Dumb and dumber energy plans won’t cut power bills
The stunning collapse of engineering group RCR Tomlinson, months after pocketing another $100million from investors, is the first big corporate casualty of Australia's solar energy boom. Australia's solar and wind energy potential is rich. Solar and wind technology costs are falling rapidly. Firmed up by battery or pumped hydro storage, renewables could become the mainstay of Australian electricity in decades to come.
Yet, for years to come, it is still a subsidised industry being force-fed into Australia's east coast electricity grid. Because it is so subsidised, it is prematurely ending the commercial life of Australia's coal-fired baseload power plants. But because solar energy is not 24/7 reliable, it imposes extra backup costs that are born by electricity consumers. And the wide dispersion of solar energy generation is causing all sorts of technical problems for running a traditionally centralised grid.
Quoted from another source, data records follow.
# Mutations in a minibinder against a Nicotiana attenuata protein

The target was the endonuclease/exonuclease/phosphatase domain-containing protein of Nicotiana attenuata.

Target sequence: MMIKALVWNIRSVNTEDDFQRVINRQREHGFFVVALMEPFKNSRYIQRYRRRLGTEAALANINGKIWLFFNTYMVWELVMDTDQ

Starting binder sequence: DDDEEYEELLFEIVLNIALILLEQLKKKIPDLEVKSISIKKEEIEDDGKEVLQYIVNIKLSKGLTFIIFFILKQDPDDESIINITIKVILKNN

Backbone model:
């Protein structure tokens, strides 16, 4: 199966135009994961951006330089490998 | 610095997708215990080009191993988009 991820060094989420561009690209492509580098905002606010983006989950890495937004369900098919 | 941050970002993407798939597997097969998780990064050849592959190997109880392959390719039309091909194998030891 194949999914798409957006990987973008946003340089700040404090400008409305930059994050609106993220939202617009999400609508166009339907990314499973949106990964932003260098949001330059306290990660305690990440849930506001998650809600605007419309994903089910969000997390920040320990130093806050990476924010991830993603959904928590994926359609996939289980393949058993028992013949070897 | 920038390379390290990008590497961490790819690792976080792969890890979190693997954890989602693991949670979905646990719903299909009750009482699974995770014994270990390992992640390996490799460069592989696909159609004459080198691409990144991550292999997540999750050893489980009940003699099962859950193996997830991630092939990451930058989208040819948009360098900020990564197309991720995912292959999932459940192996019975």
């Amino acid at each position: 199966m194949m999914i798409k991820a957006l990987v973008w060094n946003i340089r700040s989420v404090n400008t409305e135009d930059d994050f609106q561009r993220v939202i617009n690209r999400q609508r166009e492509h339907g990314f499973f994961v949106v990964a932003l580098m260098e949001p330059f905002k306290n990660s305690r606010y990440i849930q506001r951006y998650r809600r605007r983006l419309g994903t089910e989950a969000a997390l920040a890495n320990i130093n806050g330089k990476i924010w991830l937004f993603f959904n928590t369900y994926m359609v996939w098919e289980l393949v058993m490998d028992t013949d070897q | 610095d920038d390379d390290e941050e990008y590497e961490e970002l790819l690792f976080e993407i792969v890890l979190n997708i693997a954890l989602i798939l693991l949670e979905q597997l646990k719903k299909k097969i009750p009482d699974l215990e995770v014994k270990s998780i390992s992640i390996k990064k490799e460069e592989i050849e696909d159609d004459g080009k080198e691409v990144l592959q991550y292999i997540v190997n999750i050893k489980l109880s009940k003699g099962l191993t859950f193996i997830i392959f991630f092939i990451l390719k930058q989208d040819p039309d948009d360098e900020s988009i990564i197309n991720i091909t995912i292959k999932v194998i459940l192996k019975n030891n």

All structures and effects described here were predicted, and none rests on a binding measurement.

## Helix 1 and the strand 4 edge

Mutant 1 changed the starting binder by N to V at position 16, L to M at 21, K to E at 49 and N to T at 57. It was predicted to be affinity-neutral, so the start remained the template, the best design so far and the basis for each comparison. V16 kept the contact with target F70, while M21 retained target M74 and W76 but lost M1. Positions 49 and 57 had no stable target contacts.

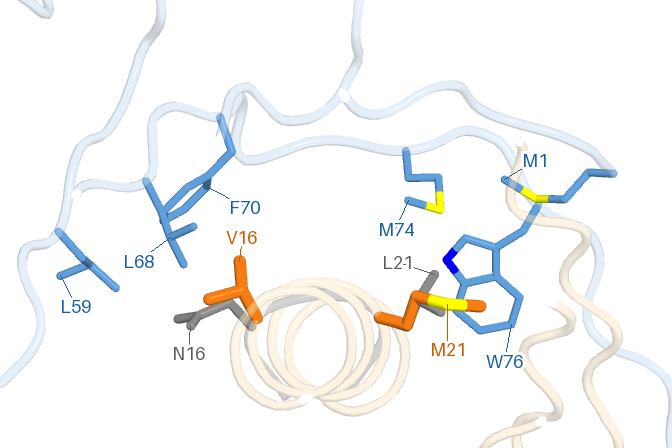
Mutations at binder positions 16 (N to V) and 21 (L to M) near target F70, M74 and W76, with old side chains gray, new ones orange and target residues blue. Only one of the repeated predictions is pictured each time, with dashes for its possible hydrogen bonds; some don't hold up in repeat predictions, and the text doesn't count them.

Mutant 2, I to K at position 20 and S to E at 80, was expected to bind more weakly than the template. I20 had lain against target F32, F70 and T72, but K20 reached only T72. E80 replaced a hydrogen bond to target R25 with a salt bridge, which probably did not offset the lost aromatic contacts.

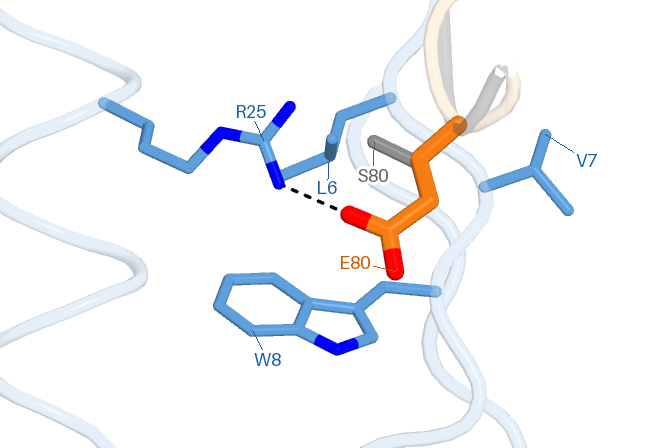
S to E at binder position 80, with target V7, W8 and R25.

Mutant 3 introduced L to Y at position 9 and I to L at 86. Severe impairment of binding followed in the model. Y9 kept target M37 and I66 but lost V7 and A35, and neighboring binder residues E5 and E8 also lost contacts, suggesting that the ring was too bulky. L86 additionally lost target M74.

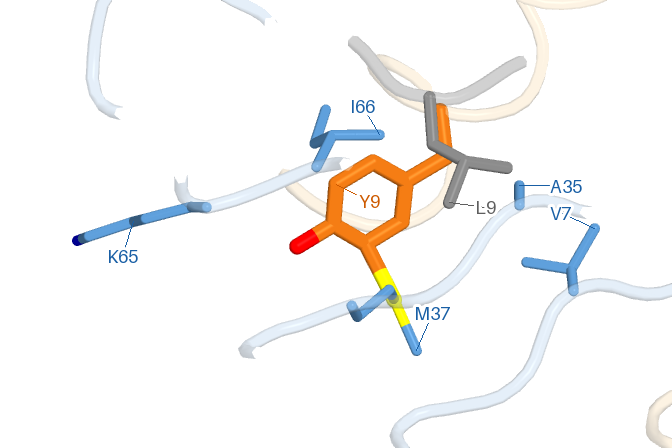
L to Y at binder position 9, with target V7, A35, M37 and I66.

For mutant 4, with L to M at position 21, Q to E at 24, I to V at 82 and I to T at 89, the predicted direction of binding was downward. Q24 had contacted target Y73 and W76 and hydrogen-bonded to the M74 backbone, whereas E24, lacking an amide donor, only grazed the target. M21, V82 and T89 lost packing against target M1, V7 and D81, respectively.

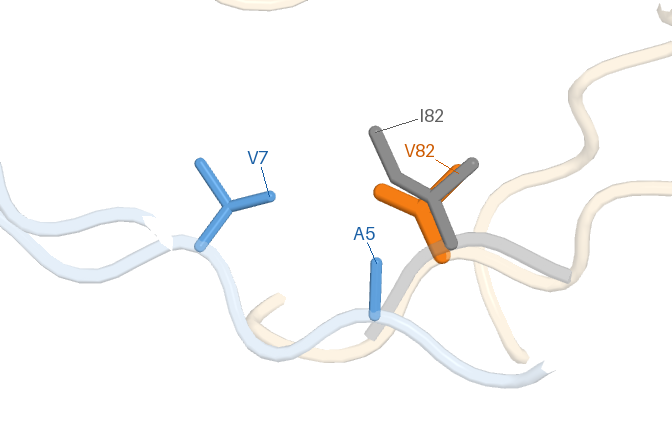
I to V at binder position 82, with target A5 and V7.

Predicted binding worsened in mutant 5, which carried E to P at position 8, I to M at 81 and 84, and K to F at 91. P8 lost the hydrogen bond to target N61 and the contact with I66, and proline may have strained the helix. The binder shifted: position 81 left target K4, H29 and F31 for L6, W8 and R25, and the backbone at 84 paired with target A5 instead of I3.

In South Australia, solar generated power has to be cut off at times to stabilise the grid. Energy Security Board chairman Kerry Schott told The Australian Financial Review's energy summit last month that the uncoordinated explosion of solar, notably including big new rooftop subsidies from the Victorian Labor government, was causing electricity grid "anarchy".
The RCR Tomlinson collapse is a symptom of the new phase of Australia's decade and a half of energy and climate change policy failure. After helping to end the prime ministerial careers of Kevin Rudd, Julia Gillard and Malcolm Turnbull, the two sides of politics are exhausted by the climate wars. Remarkably, the Coalition government has brandished a "big stick" to force energy retailers to cut household energy bills even as wholesale energy prices rise.
As an poll commissioned by The Australian Financial Review showed early this week 47 per cent of voters nominate cutting power bills as their priority, over 39 per cent preferring to reduce carbon emissions. The government now led by Scott Morrison is itching to exploit Labor's over-ambitious emissions reduction target – 45 per cent by 2030 along with a 50 per cent renewables target – to fight an election over power prices.
Sensing the danger, Bill Shorten's Labor now has sought to disconnect its emissions target from power bills by promising $15 billion worth of taxpayer-backed interventions to subsidise household batteries, renewable energy generation and transmission infrastructure to connect renewables to the grid. Energy company investors face being clubbed by the government's big stick or crowded out by Labor's taxpayer-funded interventions.
It is a long way from the "cap and trade" emissions trading scheme that John Howard promised at the 2007 election help the market find the least-costly ways of reducing emissions. The resulting carbon price would have been lower than the implicit carbon price embedded in the Renewable Energy Target that Tony Abbott increased when in office
But, in the meantime, Mr Rudd and Ms Gillard over-reached. And, three months ago, an internal revolt over the proposed National Energy Guarantee destroyed Mr Turnbull's leadership along with hopes for a bipartisan political consensus and hence a stable energy investment framework.
Government interventions have badly distorted the energy market, inflating the boom in industrial-scale and rooftop solar. Instead of removing distortions to allow the market to work better, both sides are imposing distortion upon distortion, price regulation and quasi-renationalisation.
Labor's new plan does include an embedded carbon price through a so-called baseline and credit scheme that would apply to the 300 biggest manufacturers, miners and LNG producers, perhaps with exemptions for emissions-intensive production exposed to foreign competition. Higher-emitting plants, factories and mines would be required to buy carbon permits from relatively lower-emitting ones. That would provide the market signals to reward lower-carbon production over higher-carbon output.
Coalition policy previously has included the option for such a scheme. Yet the rest of Labor's plan is so dominated by more heavy-handed subsidies and a recklessly ambitious emissions reduction target to be considered any better than the Coalition's.